● **Work required**:
Begin at the line below that holds "Asp56 in CDR-H2" and end at the line that holds "## 3. Heavy-chain Ser28Lys + Asn99Tyr", transcribing each line exactly and skipping any picture.

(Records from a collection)

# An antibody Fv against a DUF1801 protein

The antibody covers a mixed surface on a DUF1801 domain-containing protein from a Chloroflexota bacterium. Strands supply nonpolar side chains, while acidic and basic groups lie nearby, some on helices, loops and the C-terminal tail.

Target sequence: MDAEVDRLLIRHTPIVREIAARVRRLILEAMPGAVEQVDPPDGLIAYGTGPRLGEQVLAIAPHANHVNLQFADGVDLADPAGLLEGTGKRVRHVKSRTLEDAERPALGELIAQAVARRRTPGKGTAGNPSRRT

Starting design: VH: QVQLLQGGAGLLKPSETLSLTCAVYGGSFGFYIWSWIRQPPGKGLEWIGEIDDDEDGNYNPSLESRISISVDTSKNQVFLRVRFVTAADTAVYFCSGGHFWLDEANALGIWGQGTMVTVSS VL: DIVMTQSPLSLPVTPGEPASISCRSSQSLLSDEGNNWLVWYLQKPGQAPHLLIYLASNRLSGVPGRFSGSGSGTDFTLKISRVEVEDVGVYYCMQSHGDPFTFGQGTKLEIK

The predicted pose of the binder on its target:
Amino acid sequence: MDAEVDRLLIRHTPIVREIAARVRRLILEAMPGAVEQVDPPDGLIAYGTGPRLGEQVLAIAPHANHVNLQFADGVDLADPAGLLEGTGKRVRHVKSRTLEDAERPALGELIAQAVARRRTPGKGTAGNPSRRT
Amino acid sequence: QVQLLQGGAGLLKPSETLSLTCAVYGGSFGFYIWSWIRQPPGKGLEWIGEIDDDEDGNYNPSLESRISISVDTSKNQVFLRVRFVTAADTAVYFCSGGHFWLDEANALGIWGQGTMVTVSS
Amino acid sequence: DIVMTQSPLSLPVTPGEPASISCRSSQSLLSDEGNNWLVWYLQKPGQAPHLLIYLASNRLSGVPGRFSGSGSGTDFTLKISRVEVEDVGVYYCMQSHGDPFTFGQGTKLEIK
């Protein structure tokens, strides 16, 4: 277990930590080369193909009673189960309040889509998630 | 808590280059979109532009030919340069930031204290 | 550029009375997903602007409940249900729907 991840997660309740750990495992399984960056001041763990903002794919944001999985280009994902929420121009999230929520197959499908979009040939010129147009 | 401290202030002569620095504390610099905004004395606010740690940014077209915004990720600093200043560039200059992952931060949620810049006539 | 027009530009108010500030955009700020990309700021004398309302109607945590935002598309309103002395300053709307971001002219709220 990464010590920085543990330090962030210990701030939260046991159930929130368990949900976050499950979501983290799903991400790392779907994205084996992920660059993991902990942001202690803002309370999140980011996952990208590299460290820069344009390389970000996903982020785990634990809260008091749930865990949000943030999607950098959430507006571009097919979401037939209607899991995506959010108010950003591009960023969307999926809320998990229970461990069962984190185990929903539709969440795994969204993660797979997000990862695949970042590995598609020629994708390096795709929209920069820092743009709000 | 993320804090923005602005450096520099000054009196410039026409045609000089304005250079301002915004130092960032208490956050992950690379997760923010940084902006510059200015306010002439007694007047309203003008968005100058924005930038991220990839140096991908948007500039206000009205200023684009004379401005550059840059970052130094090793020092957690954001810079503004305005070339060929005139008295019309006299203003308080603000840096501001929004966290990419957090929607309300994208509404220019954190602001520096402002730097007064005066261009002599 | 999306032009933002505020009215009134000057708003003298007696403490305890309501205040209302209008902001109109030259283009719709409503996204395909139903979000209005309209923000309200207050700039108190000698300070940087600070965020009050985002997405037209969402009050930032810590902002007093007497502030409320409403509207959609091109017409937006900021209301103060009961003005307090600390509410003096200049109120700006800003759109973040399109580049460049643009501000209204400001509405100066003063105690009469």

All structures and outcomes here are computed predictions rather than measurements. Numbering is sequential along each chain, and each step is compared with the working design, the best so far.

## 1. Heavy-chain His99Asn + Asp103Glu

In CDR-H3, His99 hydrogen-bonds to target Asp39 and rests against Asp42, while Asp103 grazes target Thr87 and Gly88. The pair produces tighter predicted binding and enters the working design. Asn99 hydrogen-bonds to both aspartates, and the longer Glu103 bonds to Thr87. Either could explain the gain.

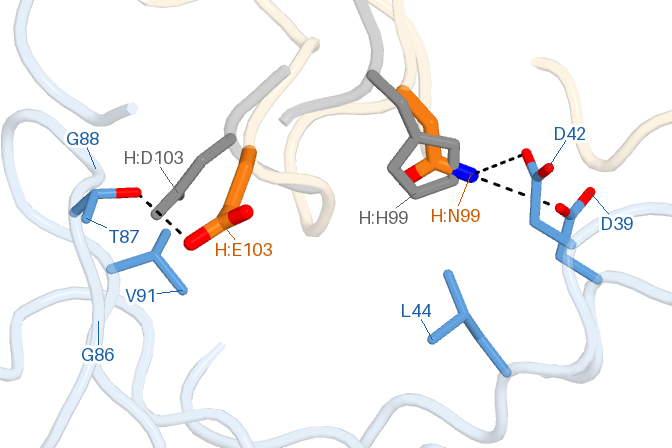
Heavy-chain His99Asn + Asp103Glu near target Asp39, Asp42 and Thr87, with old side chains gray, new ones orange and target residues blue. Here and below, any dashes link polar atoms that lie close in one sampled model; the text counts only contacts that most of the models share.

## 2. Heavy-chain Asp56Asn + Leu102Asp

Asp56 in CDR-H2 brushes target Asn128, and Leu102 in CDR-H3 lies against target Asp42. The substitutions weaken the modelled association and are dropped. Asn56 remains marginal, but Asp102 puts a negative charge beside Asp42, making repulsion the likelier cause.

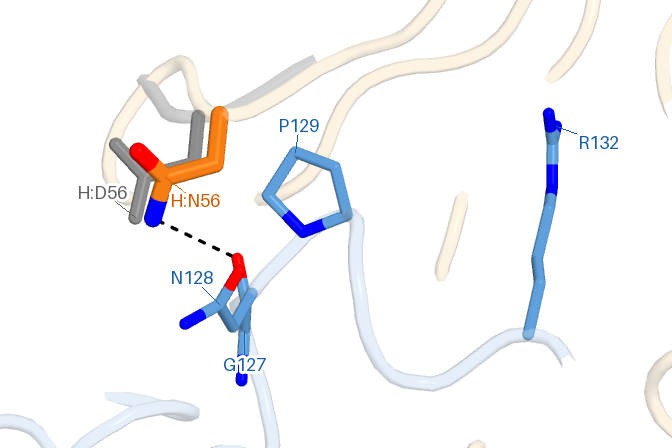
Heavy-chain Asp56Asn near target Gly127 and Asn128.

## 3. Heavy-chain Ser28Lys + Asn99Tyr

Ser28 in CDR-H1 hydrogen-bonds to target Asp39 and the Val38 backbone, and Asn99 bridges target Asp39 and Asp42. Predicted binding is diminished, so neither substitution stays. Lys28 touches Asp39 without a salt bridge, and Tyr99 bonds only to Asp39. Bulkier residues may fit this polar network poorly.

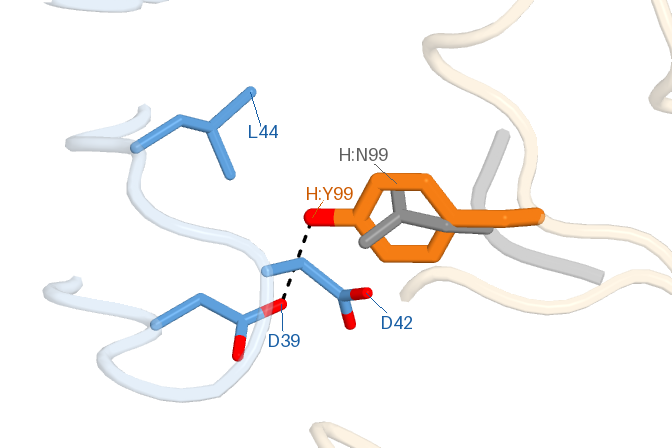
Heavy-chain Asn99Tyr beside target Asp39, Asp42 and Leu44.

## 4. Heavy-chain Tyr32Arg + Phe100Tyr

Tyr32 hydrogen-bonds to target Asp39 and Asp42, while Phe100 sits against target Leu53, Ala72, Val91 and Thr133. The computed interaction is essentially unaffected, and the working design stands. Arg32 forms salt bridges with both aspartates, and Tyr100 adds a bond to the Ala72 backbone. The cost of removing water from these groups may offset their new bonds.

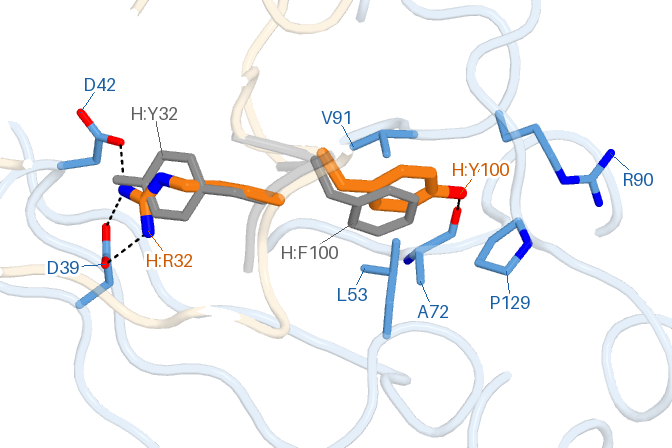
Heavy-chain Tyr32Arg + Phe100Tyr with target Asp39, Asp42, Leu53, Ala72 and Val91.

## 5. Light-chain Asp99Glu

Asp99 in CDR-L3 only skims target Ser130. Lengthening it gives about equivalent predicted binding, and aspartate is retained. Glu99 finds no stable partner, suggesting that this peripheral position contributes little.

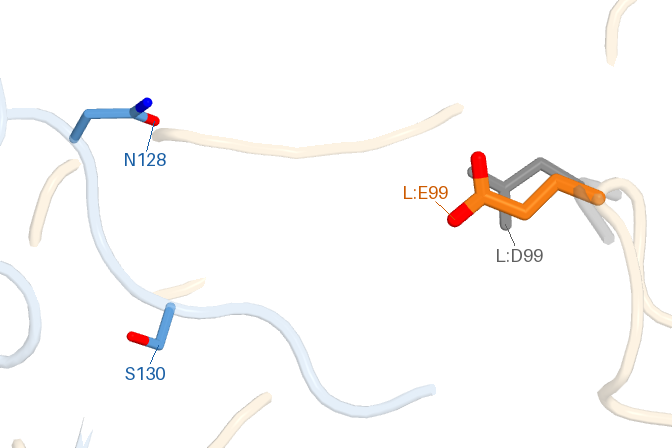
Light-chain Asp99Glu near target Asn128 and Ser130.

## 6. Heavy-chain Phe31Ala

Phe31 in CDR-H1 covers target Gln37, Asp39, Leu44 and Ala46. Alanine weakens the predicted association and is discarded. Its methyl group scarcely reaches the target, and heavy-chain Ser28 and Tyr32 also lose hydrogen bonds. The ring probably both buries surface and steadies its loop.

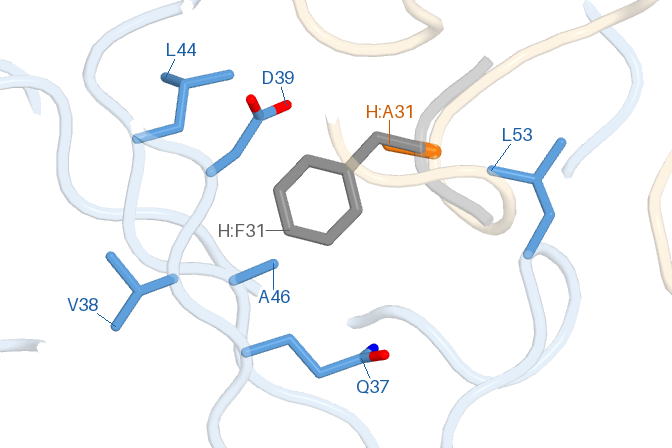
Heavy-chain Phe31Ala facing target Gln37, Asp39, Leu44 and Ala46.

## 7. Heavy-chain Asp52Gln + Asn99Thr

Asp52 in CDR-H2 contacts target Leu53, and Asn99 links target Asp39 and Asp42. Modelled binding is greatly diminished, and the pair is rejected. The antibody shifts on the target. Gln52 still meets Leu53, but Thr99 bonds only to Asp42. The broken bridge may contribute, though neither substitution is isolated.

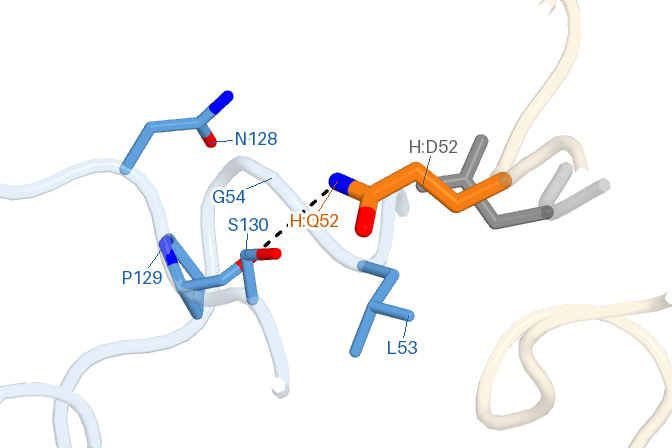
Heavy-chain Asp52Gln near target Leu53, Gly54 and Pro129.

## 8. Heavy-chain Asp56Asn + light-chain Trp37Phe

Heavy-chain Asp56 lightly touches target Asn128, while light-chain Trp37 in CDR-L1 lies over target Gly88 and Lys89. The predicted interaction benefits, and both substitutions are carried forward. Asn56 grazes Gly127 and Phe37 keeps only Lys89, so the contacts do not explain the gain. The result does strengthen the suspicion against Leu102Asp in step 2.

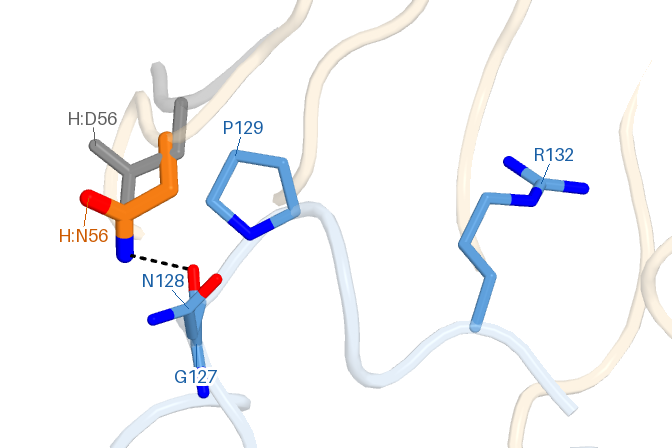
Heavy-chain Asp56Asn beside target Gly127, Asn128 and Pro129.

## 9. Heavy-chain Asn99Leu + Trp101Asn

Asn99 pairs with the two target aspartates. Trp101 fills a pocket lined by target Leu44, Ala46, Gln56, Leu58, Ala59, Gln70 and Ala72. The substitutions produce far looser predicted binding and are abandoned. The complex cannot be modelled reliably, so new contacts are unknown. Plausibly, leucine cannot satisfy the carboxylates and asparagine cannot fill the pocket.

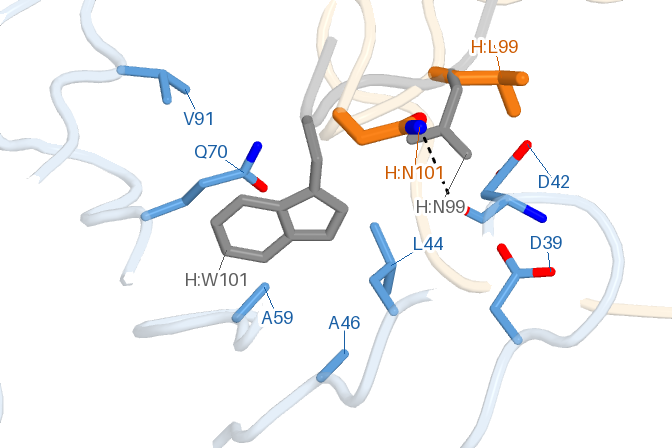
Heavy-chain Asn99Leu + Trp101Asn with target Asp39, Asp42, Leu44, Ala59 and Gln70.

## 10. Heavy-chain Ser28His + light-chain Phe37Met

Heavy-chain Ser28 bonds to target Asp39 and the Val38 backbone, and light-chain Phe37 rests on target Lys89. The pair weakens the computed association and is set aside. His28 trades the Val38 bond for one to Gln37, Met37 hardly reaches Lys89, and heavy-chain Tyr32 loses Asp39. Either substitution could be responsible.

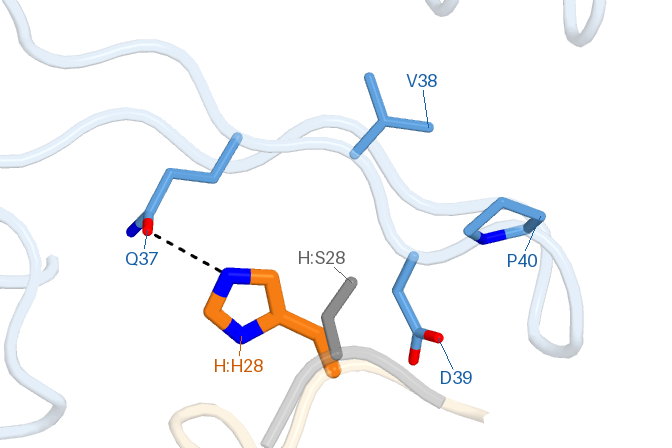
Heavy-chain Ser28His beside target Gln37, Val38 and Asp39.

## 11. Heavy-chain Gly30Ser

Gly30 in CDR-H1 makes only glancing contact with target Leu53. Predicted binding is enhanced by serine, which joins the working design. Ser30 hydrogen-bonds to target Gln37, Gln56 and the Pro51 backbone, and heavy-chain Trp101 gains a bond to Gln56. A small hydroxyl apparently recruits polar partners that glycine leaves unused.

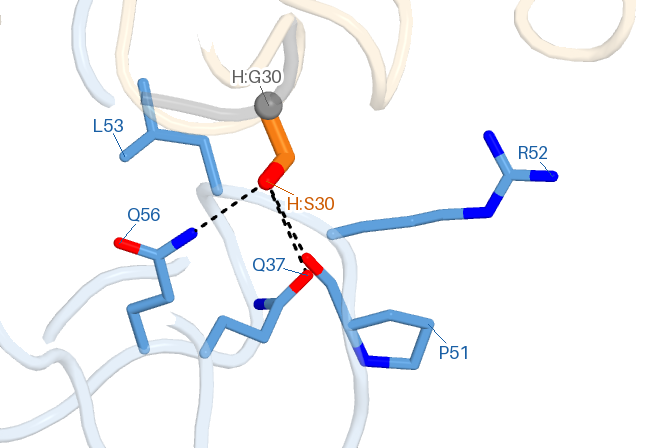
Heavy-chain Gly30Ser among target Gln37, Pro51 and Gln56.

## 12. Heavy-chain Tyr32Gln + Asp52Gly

● **Solution for this problem**:
Asp56 in CDR-H2 brushes target Asn128, and Leu102 in CDR-H3 lies against target Asp42. The substitutions weaken the modelled association and are dropped. Asn56 remains marginal, but Asp102 puts a negative charge beside Asp42, making repulsion the likelier cause.

Heavy-chain Asp56Asn near target Gly127 and Asn128.

## 3. Heavy-chain Ser28Lys + Asn99Tyr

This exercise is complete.